Comparisons of various glitter and glue pens. See below for details.

The black paper sample, above, shows a variety of glue pens. Left to right:
The first three lines on the left are made with Crayola glue pens, applied by squeezing a line of glitter-filled glue. The colors, left to right are red, green and yellow. If you tilt the paper, you get more color sparkle.

The fourth line from the left is Sakura Quickie Glue Pen dusted with extra-fine Martha Stewart glitter. The glitter is consistent and dense, with no glue visible. The glue pen is permanent if used when glue is wet and re-positionable when the glue is dry. It’s a great pen and my favorite for all its applications. (More at end of article.)

The next four lines are Sakura White Pen. Again, consistent, smooth color that’s great for colored stock.

The last four lines (on the right) are made with the Sakura Stardust Pen. Far more sparkle than shown. The line furthest to the right was drawn very fast and you can see an area where there is little sparkle. Slow down and you’ll get the best results. Sakura warns that some sparkle may be lost with repeated hard use, so add a top coat of varnish if the piece is going to be rubbed or scuffed.

Top: Spiral made with Sakura glue pen and dusted with glitter. Bottom: Red glaze pen spiral, dusted with glitter. Right: Wave and dots, made with glue pen, 2 colors of glitter.

I tried the glue pen with two colors of Martha Stewart extra fine glitter in Hematite and Sapphire. Be very careful with the glitter. It spreads quickly and easily–the tapping you use with regular glitter will scatter this all over your studio. I discovered working with a damp brush and damp paper towels controls glitter getaway.

The glue pen works on transparency plastic (left) as well. You can see the consistent, even application on the shapes made with glue pens.

The Gelly Roll White pen is great for lettering on dark paper, true, but it also works for lettering over dark acrylic paint. What doesn’t work well is to use the white pen as a resist.

Below is an example of resists. On the left, I used a Sakura clear pen (one of the Glaze series). You can see how well it works as a resist. Even with a lot of color put down with a scrub brush (you can see the blue dots), the resist stayed.

Watercolor over clear, on left. Sparkle and white pens under watercolor on right.

On the left, I drew the same figure with a sparkle pen (left part of right side sample) and white pen (right side of right side sample.) As you can see, the sparkle pen worked better than the white, which can incise some paper and make the color sink in.

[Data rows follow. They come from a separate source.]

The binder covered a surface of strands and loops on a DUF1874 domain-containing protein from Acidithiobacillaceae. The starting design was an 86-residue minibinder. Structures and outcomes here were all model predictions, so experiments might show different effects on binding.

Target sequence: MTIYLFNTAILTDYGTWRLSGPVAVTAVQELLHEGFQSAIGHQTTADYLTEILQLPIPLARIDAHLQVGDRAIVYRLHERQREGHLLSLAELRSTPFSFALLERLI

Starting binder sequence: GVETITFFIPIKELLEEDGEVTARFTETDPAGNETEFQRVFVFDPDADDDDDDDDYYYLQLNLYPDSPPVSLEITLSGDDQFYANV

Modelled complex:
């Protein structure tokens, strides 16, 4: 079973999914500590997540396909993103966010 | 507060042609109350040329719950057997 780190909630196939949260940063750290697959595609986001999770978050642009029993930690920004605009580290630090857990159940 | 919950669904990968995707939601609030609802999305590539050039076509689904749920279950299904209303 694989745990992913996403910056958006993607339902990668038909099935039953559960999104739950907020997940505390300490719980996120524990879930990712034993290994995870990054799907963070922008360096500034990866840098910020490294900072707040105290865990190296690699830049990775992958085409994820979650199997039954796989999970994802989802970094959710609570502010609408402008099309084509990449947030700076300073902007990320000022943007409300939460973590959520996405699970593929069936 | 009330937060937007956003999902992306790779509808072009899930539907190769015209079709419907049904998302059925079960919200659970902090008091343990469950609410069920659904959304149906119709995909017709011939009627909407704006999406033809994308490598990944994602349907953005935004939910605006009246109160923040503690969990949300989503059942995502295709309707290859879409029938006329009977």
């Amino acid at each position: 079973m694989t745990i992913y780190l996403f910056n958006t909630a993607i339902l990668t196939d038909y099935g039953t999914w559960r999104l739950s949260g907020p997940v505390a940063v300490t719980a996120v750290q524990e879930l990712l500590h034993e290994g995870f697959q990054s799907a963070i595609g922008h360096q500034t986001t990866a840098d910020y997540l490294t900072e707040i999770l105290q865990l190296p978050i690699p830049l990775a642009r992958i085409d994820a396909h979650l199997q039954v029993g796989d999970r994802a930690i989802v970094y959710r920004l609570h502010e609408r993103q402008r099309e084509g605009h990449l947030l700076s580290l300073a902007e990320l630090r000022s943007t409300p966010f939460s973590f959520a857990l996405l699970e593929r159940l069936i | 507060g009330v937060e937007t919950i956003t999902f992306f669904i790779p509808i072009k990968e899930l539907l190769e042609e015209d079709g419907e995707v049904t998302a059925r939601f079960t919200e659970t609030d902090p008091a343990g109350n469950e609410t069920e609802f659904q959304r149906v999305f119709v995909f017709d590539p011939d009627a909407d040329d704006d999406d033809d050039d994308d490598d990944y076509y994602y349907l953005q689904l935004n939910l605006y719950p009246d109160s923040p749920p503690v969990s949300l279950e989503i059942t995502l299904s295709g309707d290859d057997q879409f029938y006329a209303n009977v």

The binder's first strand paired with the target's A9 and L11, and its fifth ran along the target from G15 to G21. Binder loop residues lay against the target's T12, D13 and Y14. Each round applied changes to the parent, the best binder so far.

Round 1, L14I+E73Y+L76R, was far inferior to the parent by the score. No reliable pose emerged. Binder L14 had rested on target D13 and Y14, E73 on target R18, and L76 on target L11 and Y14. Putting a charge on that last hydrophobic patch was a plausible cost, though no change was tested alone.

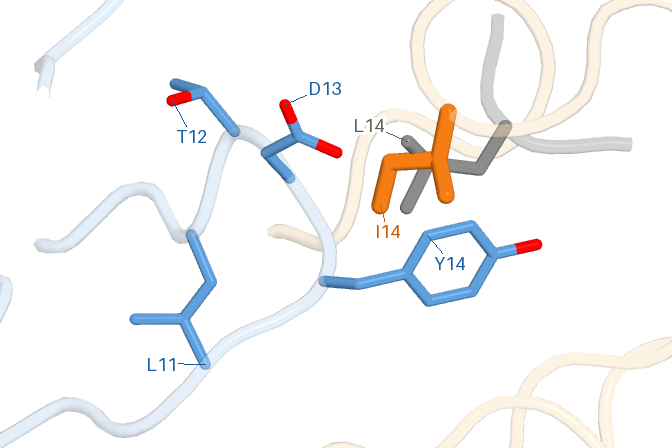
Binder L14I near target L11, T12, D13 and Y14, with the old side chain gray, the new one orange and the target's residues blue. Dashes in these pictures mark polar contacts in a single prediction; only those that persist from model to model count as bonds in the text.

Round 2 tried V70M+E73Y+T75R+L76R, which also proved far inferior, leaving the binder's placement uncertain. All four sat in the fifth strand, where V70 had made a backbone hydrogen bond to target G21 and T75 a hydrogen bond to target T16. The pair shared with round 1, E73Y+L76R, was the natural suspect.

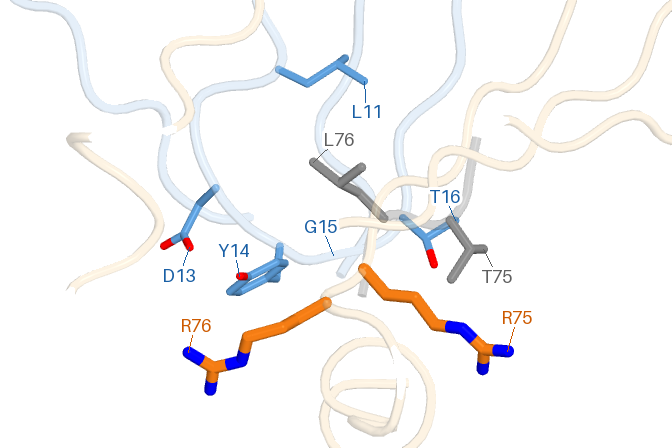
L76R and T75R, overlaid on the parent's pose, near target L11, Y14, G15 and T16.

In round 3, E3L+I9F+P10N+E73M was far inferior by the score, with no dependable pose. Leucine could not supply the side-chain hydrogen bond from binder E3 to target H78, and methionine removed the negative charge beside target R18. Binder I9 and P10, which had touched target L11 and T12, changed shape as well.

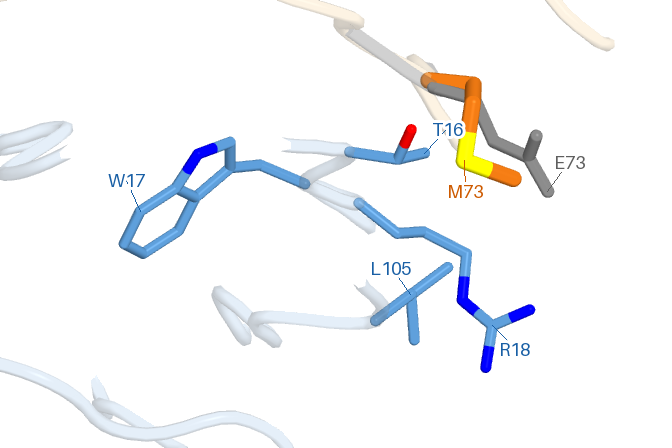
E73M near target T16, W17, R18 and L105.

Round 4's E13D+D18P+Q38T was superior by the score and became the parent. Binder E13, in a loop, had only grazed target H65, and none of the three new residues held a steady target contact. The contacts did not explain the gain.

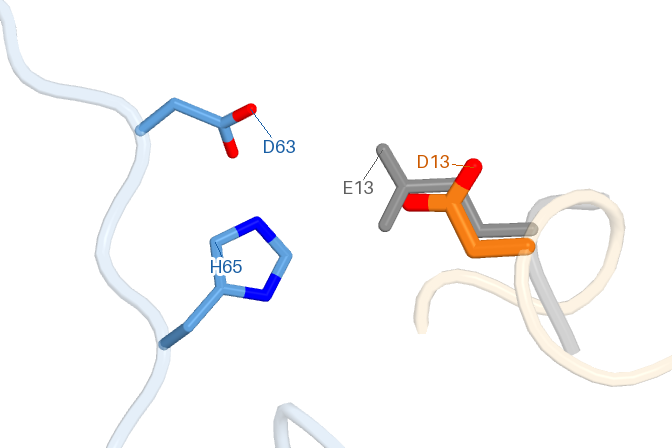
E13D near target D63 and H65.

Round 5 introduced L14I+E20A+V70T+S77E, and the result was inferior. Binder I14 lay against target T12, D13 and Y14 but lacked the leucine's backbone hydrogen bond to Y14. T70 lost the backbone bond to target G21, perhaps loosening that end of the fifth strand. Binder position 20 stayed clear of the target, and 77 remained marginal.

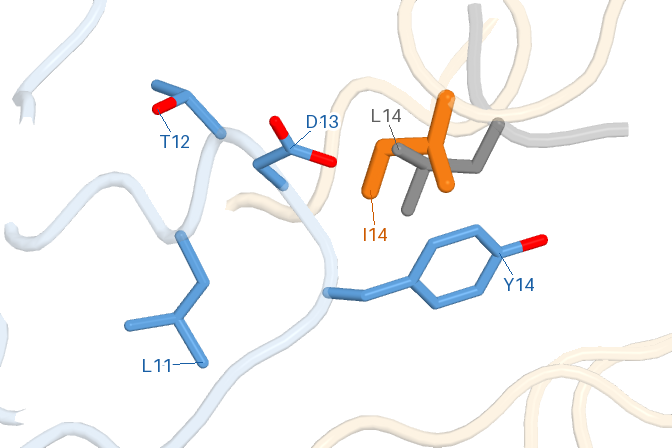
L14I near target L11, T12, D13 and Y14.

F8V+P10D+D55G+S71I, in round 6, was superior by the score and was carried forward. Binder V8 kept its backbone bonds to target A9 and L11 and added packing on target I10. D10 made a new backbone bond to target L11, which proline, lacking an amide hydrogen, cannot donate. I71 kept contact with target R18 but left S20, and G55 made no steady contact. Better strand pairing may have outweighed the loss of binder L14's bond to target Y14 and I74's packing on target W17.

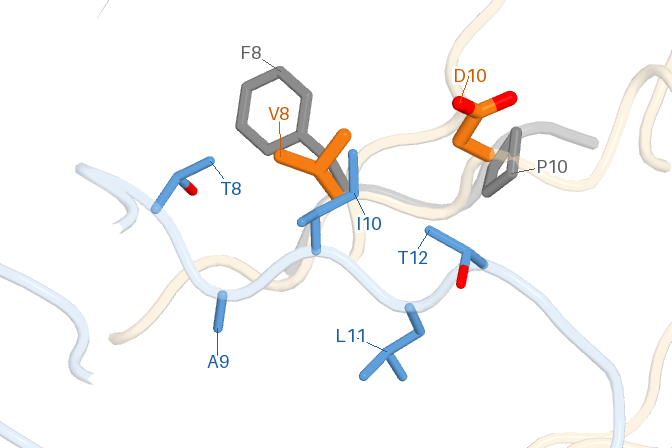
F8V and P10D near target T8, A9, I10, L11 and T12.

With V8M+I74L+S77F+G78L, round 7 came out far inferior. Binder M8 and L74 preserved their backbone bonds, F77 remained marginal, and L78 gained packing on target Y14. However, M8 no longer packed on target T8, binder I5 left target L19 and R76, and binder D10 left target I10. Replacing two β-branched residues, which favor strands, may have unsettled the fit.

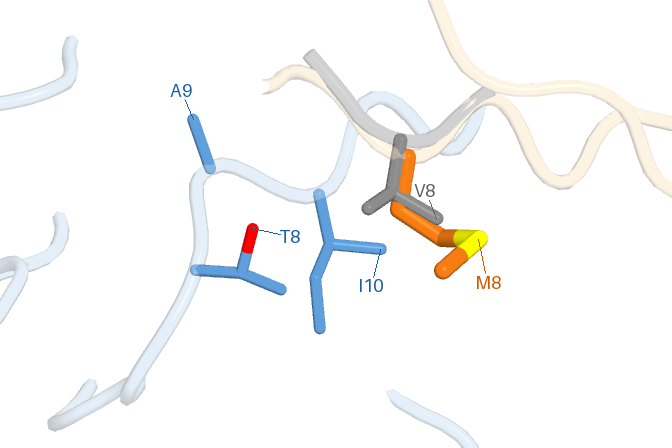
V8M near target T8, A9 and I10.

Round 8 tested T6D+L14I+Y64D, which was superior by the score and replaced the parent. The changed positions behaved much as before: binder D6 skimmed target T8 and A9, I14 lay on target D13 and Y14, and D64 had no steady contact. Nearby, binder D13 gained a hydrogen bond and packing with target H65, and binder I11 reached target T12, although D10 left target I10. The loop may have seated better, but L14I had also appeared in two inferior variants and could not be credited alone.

Personally, I am in love with the glue pen. It lays down a fine, flat bead of light blue glue, so you can see the line. I use a figure frequently in my artwork–its a slim wavy line that I use in two and 3-D.

Wave cuts glued down with Sakura glue pen, outlines in Starlight or White pen.

In the example above, I cut out the waves in pale lavender, lavender, and black. The usual way to put the waves down is to coat them with glue on one side, then very carefully lift them and place them. Glue usually get on my fingers and on some of the waves, creating placement havoc. With the glue pen, a simple wavy line work the first time. I drew a careful dot at the end of each wave. To glue down heavier pieces of paper, draw spirals in several places.

I outlines some of these waves in Starlight or White pen, and am happy with the results.

Disclosure: F+W Media sent me the pens for review. North Light Books, the publisher of my book Raw Art Journaling, Making Meaning, Making Art is owned by F+W media.

Quinn McDonald is an author, artist and certified creativity coach who helps people through changes in their hearts and lives.